Forty-seven stage IIIA-B NSCLC-patients included in a randomized phase II-trial (NTR2230) received 66 Gy (24x2.75 Gy) with low dose Cisplatin +/- Cetuximab. FDG-PET-scans were performed at baseline and 4 weeks post-treatment (range, 1.6-10.1). SUV, SUV, metabolic tumor volume (MTV), total lesion glycolysis (TLG) and gross tumor volume were calculated separately for the primary tumor and the involved lymph nodes to generate baseline, post-treatment, and relative response metrics defined as (metric-metric)/metric. Univariable cox regression analyses were performed to investigate associations between PET-metrics and outcomes.
Metrics resulted from the post-treatment scan and relative response were associated with outcome, but baseline metrics were not. Primary tumor metrics were stronger associated with all outcomes than lymph node metrics. Both the volumetric (TLG/MTV) and intensity (SUV/SUV) PET-metrics were associated with OS. The intensity metrics were associated with LF, while the volumetric PET-metrics were associated with RF/DF. This was in contrast to the nodal metrics, demonstrating only an association between RF and the relative response of TLG/MTV. No preference was found between PET volumetric and intensity metrics associated with outcome.

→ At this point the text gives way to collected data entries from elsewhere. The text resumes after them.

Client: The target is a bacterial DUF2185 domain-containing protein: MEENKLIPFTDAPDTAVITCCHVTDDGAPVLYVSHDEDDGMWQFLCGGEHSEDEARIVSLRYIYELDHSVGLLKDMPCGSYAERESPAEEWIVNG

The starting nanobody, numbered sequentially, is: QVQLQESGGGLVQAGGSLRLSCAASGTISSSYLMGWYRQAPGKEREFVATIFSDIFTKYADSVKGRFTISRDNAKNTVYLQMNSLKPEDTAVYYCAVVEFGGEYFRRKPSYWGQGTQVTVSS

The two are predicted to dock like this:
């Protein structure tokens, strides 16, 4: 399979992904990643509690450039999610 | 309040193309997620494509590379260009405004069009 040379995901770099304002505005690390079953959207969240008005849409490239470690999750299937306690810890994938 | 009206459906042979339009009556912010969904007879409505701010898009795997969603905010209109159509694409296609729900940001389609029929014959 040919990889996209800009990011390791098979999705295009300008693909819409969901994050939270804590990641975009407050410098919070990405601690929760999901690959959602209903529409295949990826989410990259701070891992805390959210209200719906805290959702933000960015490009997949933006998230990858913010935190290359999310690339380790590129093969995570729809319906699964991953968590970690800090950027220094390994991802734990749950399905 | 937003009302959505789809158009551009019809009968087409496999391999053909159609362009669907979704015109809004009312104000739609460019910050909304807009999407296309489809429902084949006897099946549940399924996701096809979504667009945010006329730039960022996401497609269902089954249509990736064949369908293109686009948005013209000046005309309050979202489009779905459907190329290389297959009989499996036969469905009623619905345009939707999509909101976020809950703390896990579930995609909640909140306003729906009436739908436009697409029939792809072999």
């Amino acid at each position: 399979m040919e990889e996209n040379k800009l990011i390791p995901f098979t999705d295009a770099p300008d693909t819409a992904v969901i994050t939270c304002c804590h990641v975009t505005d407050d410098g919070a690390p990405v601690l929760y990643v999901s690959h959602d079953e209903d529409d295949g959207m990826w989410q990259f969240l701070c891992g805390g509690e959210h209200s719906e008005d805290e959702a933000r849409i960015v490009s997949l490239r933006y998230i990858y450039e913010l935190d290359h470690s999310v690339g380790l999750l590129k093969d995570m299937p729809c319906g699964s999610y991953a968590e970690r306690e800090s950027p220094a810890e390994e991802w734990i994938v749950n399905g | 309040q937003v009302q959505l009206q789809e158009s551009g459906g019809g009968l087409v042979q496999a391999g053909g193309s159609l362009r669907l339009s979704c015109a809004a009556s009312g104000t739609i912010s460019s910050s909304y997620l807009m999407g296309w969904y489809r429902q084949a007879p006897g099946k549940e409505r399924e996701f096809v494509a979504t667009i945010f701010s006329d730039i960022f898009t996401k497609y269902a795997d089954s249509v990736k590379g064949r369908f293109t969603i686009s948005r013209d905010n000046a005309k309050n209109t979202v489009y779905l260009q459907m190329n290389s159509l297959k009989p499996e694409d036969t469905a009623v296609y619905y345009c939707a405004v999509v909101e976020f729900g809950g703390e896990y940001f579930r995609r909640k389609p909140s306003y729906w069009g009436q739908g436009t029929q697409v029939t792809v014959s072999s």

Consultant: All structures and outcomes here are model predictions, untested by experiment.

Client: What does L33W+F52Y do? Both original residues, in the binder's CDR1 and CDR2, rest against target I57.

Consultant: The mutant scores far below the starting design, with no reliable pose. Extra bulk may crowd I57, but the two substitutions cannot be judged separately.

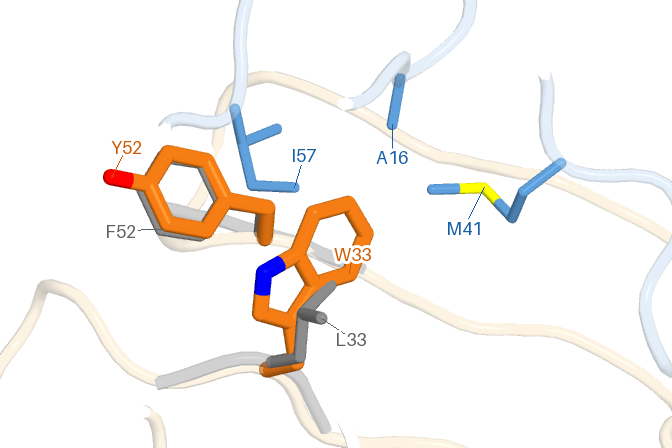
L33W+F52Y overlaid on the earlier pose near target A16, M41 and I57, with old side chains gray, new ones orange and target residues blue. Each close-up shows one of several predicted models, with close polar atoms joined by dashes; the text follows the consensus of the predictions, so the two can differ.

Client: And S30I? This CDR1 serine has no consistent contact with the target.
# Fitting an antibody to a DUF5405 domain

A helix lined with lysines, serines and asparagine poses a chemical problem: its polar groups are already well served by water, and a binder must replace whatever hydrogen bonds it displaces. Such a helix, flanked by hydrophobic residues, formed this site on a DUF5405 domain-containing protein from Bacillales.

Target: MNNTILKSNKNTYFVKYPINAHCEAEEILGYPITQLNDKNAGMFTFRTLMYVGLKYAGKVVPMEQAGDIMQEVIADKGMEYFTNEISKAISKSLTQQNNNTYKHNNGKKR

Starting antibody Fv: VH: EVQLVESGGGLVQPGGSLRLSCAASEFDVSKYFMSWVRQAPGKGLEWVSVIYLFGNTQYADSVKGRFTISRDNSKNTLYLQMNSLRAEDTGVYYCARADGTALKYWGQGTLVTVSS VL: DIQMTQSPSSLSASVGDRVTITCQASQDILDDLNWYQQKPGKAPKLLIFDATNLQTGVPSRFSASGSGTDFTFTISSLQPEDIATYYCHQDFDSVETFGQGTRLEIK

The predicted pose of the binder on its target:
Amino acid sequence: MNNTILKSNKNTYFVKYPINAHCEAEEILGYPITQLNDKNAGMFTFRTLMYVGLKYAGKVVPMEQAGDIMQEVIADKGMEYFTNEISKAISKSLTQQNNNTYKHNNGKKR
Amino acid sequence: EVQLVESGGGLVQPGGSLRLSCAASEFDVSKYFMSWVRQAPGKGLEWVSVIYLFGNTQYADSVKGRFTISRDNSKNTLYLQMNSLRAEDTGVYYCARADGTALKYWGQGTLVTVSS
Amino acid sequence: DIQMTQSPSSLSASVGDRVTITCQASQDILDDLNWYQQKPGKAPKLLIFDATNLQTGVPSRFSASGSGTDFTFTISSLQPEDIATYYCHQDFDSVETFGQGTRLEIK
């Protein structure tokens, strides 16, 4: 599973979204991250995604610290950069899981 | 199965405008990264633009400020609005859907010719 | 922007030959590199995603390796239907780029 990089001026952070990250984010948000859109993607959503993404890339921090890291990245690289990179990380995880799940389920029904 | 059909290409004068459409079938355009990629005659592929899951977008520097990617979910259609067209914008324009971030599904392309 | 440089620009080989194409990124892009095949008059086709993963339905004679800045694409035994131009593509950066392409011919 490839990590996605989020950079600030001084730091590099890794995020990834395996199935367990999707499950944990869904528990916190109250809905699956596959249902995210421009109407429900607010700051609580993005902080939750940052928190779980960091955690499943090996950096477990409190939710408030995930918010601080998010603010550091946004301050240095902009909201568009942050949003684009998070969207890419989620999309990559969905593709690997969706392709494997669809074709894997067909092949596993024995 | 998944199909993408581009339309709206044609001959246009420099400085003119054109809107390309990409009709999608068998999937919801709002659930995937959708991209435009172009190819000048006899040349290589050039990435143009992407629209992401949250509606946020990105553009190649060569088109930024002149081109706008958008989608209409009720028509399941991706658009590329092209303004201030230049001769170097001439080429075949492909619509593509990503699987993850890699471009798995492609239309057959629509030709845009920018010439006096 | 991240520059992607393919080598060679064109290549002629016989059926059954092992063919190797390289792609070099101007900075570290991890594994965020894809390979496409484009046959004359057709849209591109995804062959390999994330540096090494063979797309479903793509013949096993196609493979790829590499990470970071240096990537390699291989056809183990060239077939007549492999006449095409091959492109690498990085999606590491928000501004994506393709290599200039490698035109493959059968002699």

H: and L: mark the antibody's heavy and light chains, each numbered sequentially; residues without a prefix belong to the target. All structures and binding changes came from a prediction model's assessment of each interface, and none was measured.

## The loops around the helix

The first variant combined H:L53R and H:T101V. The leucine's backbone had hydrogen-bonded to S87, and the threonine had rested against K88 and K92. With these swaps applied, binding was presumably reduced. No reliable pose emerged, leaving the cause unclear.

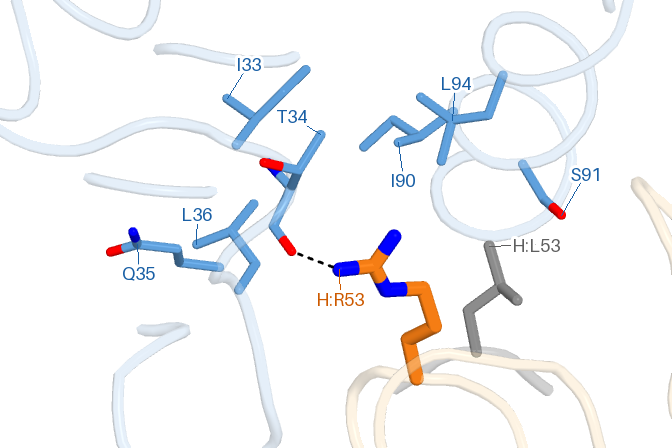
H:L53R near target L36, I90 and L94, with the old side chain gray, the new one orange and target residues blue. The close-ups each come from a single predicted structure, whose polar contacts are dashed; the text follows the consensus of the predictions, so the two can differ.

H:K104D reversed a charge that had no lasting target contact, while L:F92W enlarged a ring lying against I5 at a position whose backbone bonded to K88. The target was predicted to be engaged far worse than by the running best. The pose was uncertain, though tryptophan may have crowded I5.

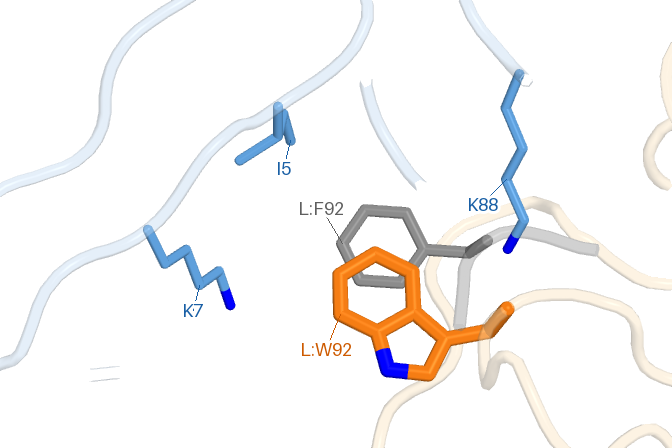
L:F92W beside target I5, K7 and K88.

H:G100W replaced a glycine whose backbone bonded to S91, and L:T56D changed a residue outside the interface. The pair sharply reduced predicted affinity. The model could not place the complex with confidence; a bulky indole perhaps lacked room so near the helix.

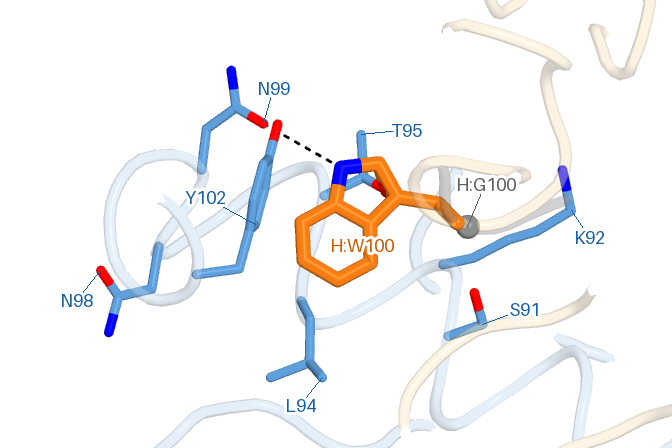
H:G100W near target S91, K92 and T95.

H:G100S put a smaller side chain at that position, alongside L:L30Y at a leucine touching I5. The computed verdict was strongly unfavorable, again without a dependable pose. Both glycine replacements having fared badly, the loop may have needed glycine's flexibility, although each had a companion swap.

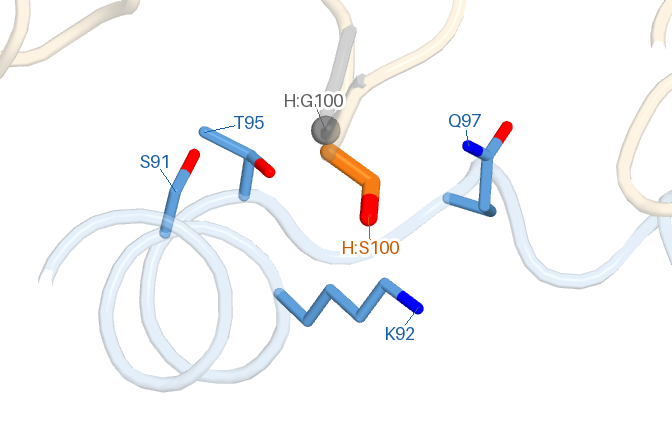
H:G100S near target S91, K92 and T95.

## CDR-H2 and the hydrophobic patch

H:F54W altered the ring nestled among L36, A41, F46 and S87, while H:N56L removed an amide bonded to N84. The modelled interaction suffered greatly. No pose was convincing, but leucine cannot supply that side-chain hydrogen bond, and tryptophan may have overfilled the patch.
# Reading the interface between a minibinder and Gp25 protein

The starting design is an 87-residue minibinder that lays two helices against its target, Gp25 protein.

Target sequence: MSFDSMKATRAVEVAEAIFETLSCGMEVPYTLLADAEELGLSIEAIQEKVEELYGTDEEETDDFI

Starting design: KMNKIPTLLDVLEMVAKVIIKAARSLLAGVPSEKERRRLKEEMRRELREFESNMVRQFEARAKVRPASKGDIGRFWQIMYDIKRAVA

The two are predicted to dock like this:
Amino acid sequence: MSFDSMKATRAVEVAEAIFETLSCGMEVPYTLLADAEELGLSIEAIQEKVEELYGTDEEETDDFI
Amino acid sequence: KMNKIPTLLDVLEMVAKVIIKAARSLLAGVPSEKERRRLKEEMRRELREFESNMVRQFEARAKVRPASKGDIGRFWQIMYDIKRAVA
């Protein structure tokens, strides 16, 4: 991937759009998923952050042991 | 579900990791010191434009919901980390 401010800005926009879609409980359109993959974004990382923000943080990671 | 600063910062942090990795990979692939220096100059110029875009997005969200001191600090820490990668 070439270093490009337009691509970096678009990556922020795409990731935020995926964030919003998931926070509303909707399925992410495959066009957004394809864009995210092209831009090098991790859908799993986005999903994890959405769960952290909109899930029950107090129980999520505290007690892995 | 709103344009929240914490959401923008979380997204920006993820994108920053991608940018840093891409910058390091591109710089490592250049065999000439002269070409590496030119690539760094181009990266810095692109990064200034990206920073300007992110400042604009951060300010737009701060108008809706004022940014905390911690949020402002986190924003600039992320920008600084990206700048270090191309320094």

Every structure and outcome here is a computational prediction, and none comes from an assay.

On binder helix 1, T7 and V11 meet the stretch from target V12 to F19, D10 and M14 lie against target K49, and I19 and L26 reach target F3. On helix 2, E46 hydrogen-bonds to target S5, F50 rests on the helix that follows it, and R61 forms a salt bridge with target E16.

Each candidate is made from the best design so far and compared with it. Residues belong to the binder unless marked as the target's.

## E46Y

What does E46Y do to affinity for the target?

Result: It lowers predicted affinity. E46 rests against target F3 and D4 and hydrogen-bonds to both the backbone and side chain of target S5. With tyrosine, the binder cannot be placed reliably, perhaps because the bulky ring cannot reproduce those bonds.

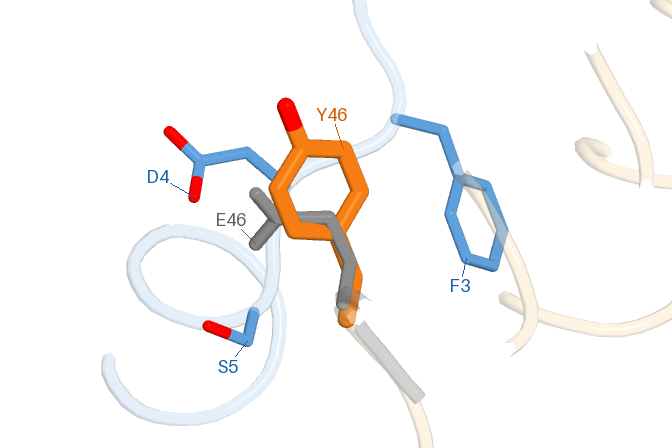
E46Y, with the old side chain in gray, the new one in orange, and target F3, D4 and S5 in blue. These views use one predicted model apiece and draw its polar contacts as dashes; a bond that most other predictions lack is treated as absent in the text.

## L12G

Early post-treatment PET-metrics are associated with treatment outcome in LA-NSCLC patients treated with chemoradiotherapy. Both volumetric and intensity PET-metrics are useful, but more for the primary tumor than for lymph nodes.
本研究旨在探讨局部晚期非小细胞肺癌(LA-NSCLC)患者同步放化疗后早期氟脱氧葡萄糖正电子发射断层扫描(FDG-PET)与局部(LF)、区域(RF)、远处失败(DF)和总生存(OS)的相关性。
47 例 IIIA-B 期 NSCLC 患者入组一项随机 II 期试验(NTR2230),接受 66Gy(24x2.75Gy)低剂量顺铂+/-西妥昔单抗治疗。FDG-PET 扫描在基线和治疗后 4 周(范围 1.6-10.1)进行。对原发肿瘤和受累淋巴结分别计算 SUV、SUV、代谢肿瘤体积(MTV)、总病灶糖酵解(TLG)和大体肿瘤体积,以生成基线、治疗后和相对反应指标,定义为(指标-指标)/指标。采用单变量 Cox 回归分析探讨 PET 指标与结局的相关性。
治疗后扫描的指标和相对反应与结局相关,但基线指标与结局无关。原发肿瘤指标与所有结局的相关性均强于淋巴结指标。体积(TLG/MTV)和强度(SUV/SUV)PET 指标均与 OS 相关。强度指标与 LF 相关,而体积 PET 指标与 RF/DF 相关。这与淋巴结指标相反,仅显示 TLG/MTV 相对反应与 RF 相关。在与结局相关的 PET 体积和强度指标之间,未发现偏好。
在接受放化疗的 LA-NSCLC 患者中,治疗后早期 PET 指标与治疗结局相关。体积和强度 PET 指标均有用,但对原发肿瘤的作用大于淋巴结。